We are given skewed view of Iraq's political and military progress. They quote people who don't like the US --missing the fact that many appreciate being free of Sadam and having us spend billions on re-building their infrastructure better than it was before --and on building their military and security forces.

(I do think we should help them with their oil money --instead of our borrowed money.)

the violence was happening at night --intimidation of the people to terrorize them, murders, etc.

So Petraeus took our troops out of the safety of the Green Zone and embedded them in the troubled neighborhoods, in the security stations with the Iraqis --and that's when things turned around for a more peaceful Iraq.

We need to pray that the middle east will come to value peace more than their ethnic differences --living by constitutional law and democratically elected leaders. They need to develop tolerance for diversity of religions --and freedom of religion.

Some of our Christians have been endangered in Baghdad lately --but imagine a Free Methodist Church receiving property from Kurdish government officials. Amazing grace.

steve said...

No, Sgt. USMC Persian Gulf veteran, 1986 - 1992.

steve said...

.. and I think I have Gulf war syndrome, I have all the symptoms, but unfortunately I don't think my crappy employer sponsered insurance covers that (of which they are doing away with next year and going with the next to useless "health care savings plans")

Barb said...

Now, now, Mudrake --You better take your meds. You're posting my address over and over and over again--that's sort of like OCD, you know.

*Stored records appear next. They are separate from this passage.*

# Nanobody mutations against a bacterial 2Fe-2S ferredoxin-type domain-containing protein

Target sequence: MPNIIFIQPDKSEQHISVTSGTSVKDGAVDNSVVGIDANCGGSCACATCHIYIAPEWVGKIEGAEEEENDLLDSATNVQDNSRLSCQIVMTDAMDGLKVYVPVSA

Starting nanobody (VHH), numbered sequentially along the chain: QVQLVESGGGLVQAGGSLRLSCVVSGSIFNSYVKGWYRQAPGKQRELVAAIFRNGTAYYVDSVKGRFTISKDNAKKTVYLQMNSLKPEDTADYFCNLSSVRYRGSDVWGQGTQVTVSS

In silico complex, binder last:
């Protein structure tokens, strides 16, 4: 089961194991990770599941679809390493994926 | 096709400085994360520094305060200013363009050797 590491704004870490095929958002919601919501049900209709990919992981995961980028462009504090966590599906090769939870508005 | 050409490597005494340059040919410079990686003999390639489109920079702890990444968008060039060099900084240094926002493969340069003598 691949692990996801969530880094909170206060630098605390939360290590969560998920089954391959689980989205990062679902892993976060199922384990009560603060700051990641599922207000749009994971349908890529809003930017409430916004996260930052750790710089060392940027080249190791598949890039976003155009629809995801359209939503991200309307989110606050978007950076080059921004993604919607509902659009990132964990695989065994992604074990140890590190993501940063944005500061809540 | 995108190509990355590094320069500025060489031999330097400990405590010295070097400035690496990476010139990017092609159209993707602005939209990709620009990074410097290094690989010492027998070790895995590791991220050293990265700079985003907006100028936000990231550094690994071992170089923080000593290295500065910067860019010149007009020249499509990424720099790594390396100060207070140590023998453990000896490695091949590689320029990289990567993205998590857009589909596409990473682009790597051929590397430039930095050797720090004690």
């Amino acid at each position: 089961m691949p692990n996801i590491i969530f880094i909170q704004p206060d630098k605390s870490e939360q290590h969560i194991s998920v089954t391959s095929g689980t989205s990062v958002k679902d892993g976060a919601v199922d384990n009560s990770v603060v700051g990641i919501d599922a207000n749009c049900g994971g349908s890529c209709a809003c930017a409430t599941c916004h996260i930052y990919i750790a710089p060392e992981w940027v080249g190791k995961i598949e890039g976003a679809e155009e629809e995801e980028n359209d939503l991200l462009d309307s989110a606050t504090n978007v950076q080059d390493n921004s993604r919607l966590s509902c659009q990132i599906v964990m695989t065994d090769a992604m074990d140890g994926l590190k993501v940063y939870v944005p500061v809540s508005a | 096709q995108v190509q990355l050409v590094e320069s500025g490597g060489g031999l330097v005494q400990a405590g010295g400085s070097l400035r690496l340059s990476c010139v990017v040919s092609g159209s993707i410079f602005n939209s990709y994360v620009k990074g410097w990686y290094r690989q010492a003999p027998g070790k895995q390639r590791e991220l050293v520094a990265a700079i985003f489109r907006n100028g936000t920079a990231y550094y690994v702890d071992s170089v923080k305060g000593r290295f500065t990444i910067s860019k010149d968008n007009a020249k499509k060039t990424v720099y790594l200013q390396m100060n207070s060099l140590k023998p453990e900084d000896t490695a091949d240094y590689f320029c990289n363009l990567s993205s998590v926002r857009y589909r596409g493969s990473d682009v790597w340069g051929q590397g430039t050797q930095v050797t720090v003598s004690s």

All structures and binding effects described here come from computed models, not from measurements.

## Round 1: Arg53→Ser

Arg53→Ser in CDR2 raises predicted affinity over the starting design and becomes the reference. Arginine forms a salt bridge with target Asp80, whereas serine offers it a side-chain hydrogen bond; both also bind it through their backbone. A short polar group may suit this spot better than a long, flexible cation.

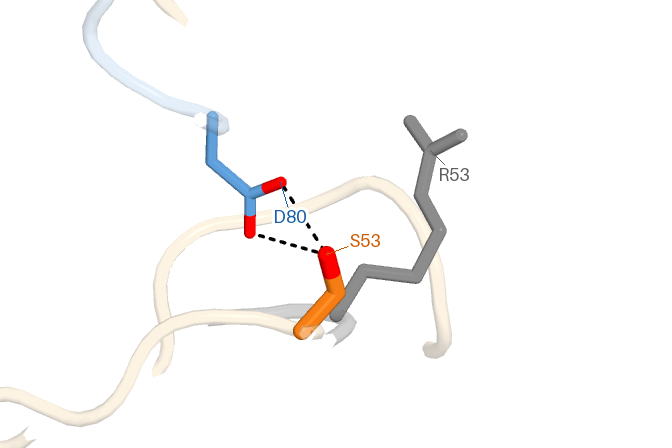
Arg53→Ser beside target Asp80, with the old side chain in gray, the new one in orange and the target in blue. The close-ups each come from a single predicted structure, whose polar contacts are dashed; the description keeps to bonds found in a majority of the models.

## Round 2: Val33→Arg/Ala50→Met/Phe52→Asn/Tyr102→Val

"Come now, let us reason together." My address is on my church invite --so you can stop posting it for me. Thank you, though. It was sweet of you to want to help the bloggers find my house.

Barb said...

Thing is, Mudly, many of these commenters have been to my house at some time or another. So you don't have to help THEM.

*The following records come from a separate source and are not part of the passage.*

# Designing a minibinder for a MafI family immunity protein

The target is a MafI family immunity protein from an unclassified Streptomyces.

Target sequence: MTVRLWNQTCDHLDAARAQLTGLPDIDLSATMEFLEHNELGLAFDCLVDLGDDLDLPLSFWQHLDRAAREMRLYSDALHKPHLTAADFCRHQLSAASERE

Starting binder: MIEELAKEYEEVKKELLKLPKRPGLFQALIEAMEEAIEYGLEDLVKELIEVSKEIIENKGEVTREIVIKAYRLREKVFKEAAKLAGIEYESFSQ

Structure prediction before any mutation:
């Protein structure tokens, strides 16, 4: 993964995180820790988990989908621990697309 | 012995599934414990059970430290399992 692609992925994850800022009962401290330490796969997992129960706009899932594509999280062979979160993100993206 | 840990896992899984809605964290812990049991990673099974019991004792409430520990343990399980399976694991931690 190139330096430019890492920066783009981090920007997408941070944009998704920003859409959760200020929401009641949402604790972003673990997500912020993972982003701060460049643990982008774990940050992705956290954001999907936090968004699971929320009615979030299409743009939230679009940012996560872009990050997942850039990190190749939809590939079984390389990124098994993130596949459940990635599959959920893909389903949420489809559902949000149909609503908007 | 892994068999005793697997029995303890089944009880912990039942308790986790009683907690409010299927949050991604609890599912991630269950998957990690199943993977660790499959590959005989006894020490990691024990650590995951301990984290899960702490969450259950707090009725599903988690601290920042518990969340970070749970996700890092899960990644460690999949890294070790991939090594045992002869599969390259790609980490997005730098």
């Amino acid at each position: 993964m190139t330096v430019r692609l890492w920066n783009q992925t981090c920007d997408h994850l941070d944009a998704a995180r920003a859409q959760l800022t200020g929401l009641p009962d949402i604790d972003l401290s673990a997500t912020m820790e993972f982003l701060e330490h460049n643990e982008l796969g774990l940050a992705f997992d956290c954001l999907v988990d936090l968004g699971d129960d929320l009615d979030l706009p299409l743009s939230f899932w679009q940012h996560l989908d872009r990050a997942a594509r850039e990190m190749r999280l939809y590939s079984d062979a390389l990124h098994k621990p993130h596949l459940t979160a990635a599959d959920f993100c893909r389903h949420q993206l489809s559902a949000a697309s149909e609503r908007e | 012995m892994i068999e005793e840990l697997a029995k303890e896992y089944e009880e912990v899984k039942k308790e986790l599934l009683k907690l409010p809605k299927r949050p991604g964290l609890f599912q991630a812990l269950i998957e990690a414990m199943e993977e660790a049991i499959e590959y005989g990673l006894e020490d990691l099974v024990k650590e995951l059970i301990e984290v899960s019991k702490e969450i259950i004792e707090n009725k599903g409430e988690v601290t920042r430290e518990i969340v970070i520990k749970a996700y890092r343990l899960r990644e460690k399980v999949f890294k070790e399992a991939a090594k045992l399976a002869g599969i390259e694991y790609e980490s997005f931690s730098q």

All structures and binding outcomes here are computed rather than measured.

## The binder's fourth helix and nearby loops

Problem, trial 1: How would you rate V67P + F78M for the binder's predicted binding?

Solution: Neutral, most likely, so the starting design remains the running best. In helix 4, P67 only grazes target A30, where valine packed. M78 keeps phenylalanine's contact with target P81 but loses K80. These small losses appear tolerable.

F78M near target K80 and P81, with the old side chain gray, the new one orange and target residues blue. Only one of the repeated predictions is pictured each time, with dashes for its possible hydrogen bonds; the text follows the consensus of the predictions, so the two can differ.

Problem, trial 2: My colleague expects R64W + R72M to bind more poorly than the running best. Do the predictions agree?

Only SS and Valerie and kateb and Steve and Candyly have not been to my house --but kateb's daughter has been, if I'm right about who she is.

I think it would be nice if Steve and Candyly would come by to the Truth Project--about Christian worldview. We support the same charities, after all -including World Vision. How about Voice of the Martyrs? NOw there's a worthy group.

So you can quit posting my address now, Mudrake, and go to bed. Night night.

Barb said...

Are you not elegible, Steve, for any veterans health benefit for Gulf War Syndrome?? What are your symptoms --just tell dr. barb....

Seriously, I hope you get better and good care --maybe under the Obama plan, huh? like VA medicine.

steve said...

haha, I doubt I have gulf war syndrome, I'm a nursing student so I only sleep about 4 hours a night. Ask my wife, I've fallen asleep at my desk studying medical terms and doing drug calculations 2wice in the last week.